◆ **Work to complete**
For the material that follows, return exactly the lines from the one with "I41F among target" through the one with "Student: What happens", both ends included.

◆ ◆ ◆

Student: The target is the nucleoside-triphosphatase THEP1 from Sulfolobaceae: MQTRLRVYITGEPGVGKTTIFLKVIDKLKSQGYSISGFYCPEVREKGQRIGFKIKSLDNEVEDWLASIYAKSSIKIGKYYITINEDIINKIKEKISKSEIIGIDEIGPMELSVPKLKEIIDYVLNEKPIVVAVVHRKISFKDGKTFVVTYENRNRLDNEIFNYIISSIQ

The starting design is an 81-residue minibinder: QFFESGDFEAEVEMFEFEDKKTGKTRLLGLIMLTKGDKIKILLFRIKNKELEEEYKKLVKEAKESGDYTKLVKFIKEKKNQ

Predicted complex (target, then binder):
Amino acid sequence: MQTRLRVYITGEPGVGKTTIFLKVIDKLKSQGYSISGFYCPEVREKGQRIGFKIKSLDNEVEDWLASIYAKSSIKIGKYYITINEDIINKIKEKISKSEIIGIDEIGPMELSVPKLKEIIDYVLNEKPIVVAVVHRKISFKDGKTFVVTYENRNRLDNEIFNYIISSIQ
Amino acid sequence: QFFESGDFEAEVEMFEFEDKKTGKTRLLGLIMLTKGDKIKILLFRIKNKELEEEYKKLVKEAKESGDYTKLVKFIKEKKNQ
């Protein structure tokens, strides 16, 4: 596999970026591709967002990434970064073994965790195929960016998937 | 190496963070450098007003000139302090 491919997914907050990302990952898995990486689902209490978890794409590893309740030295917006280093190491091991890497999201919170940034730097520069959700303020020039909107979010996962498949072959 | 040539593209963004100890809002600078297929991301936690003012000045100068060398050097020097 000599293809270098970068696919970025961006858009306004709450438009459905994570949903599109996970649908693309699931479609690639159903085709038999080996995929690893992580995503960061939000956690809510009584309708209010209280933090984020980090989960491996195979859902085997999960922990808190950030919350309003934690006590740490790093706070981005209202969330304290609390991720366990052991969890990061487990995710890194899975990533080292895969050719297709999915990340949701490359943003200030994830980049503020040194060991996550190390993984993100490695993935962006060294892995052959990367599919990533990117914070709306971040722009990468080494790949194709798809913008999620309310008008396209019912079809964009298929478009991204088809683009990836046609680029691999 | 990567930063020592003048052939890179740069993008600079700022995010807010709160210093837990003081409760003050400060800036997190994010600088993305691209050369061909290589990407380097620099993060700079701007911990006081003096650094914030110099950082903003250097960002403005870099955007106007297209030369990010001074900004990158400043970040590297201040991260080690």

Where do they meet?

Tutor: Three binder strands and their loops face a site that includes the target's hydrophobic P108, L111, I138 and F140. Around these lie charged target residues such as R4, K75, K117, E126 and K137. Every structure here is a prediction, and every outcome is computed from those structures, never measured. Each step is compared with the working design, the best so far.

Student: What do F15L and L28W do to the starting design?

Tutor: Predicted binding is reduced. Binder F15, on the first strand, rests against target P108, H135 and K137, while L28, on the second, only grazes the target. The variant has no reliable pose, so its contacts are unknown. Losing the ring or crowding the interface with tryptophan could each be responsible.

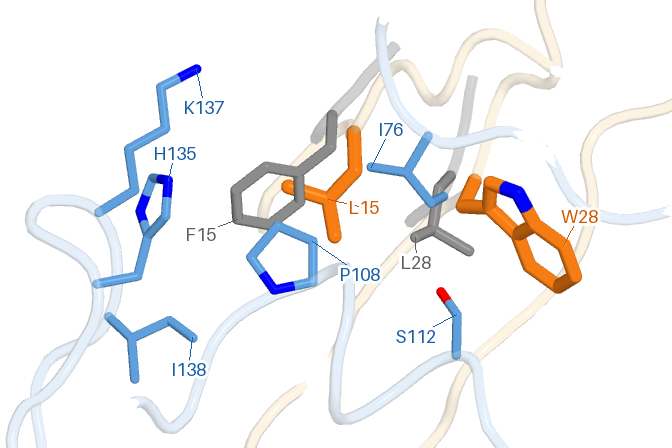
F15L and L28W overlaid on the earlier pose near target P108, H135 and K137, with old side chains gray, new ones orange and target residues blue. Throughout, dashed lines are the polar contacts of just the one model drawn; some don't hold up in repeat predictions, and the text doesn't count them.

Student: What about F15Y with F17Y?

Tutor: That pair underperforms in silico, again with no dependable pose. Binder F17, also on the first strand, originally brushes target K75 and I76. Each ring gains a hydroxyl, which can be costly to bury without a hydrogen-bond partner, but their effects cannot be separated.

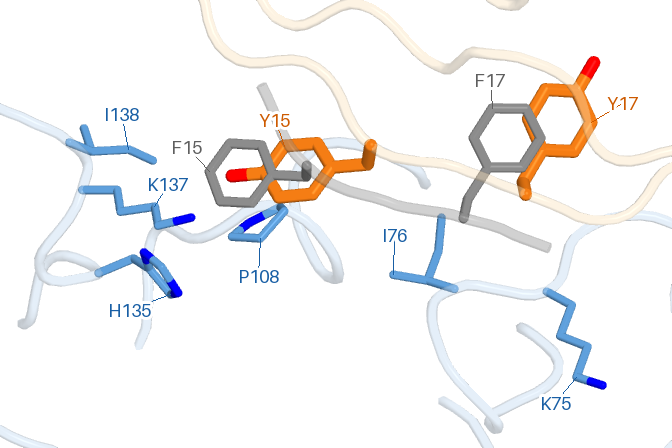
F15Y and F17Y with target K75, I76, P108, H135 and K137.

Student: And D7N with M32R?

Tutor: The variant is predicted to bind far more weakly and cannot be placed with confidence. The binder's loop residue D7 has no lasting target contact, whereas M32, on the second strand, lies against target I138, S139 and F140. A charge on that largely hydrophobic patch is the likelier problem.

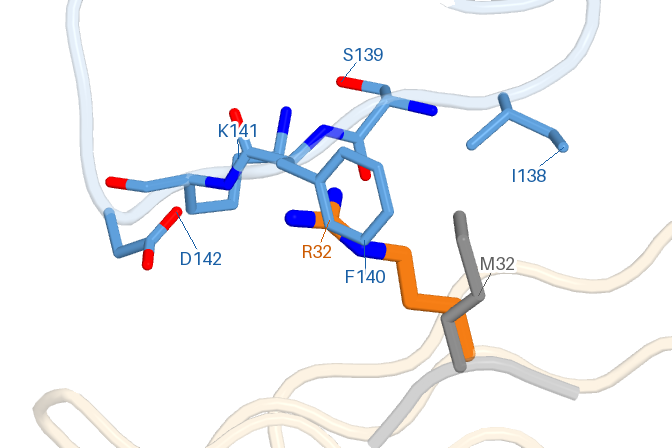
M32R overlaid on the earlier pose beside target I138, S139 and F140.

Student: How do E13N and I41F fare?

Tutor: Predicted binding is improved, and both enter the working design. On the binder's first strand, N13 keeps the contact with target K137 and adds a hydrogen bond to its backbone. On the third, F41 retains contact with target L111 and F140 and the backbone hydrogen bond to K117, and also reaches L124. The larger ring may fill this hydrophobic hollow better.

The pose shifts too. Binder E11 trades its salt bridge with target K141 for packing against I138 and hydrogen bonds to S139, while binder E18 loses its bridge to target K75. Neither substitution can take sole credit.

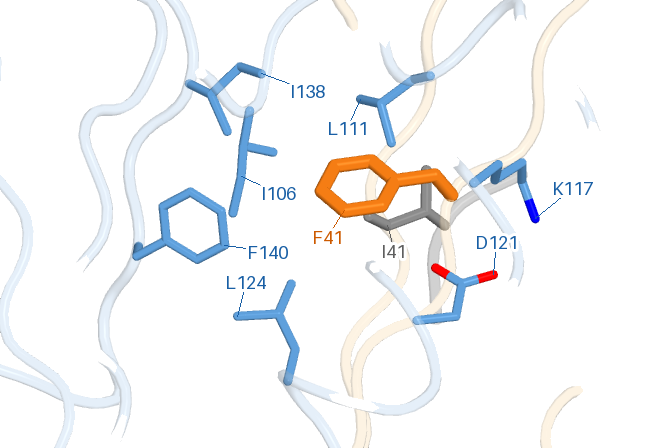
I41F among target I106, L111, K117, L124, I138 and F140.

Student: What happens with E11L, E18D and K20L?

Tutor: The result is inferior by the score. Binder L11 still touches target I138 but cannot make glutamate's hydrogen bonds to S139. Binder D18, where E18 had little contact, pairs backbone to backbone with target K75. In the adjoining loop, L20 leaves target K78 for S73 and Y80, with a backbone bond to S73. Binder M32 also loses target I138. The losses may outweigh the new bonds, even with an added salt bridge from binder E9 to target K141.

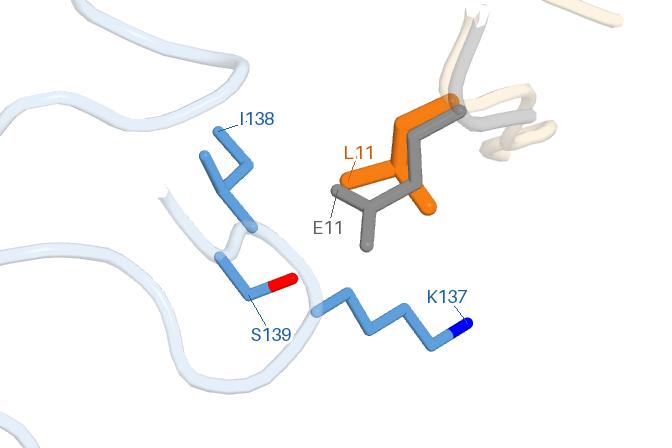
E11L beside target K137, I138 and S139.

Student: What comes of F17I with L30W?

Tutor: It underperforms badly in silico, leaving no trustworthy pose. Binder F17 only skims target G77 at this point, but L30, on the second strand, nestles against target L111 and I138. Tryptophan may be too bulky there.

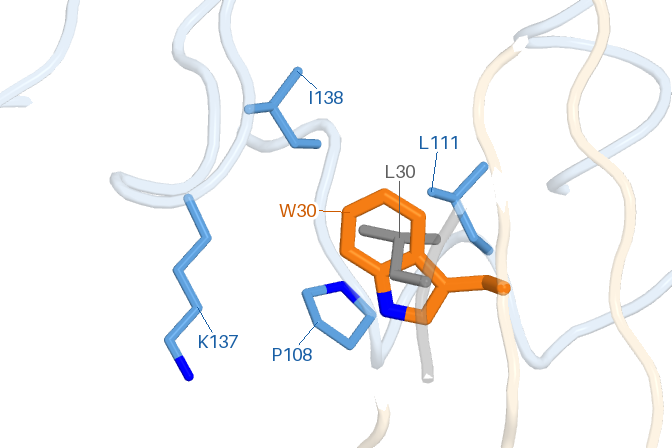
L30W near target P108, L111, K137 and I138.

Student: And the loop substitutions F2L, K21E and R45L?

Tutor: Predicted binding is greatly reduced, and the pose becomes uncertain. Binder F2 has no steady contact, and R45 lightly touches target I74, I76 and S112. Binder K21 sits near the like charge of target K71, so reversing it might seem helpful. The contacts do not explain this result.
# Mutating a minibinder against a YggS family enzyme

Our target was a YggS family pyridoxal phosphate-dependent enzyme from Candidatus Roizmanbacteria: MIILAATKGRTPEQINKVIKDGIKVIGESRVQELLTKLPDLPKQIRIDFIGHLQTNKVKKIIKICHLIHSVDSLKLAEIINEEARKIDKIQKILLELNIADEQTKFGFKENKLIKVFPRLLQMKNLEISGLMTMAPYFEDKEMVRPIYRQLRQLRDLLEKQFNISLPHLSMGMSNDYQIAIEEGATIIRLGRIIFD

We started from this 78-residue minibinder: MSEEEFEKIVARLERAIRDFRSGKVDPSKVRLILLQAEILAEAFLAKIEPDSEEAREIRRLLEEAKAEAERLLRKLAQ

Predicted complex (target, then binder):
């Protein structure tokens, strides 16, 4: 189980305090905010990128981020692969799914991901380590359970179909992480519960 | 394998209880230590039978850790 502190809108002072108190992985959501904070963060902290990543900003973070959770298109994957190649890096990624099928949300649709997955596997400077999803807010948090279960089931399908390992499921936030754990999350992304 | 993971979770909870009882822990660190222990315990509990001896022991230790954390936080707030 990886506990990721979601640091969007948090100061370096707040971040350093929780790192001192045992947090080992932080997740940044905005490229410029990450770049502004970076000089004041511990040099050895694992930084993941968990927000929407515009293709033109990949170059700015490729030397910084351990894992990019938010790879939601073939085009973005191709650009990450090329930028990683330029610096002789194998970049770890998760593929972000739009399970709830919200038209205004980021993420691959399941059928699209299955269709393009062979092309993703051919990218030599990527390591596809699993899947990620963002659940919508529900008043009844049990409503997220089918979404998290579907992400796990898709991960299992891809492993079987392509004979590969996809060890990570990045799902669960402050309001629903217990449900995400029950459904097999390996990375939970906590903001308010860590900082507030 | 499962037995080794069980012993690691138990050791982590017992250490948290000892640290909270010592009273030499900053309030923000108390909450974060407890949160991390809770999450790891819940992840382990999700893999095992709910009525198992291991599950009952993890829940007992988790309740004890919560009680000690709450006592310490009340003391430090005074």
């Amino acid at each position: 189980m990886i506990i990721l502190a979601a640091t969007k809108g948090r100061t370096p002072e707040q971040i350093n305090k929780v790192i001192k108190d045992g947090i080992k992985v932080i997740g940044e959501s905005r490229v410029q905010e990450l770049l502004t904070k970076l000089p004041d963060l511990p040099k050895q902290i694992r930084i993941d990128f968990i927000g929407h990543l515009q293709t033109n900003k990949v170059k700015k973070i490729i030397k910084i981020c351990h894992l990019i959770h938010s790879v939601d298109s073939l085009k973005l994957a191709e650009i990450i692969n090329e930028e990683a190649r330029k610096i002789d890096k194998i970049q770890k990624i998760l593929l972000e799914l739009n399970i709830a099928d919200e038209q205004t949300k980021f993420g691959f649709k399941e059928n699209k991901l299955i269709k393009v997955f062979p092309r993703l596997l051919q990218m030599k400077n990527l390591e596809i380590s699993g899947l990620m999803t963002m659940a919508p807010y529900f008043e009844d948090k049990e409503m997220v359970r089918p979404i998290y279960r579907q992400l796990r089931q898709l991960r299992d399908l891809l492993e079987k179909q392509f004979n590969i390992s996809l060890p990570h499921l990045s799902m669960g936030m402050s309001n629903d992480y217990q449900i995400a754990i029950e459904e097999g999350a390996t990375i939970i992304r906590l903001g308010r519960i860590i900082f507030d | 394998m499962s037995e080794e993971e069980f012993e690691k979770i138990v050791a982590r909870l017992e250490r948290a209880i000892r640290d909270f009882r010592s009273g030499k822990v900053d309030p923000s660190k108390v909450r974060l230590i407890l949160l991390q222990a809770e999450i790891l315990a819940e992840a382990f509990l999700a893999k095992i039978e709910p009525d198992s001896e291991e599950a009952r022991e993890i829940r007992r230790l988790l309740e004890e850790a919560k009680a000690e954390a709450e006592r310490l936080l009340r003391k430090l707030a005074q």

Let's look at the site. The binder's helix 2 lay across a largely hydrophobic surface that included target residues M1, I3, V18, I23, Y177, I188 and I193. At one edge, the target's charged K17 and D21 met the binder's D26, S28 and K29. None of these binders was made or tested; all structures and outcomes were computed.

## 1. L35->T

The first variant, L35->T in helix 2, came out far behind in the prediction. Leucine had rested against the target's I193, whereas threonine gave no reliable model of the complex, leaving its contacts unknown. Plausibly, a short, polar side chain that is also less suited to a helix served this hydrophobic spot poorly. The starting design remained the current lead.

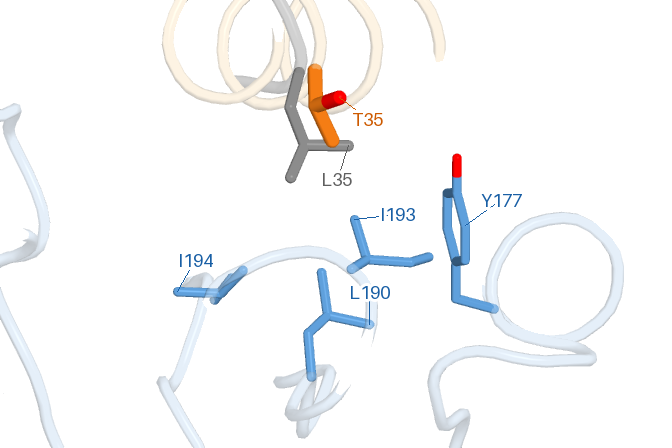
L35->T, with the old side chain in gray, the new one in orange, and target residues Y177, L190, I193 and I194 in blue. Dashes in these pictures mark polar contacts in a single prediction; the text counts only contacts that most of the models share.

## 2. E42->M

◆ ◆ ◆

◆ **Task output**
I41F among target I106, L111, K117, L124, I138 and F140.

Student: What happens with E11L, E18D and K20L?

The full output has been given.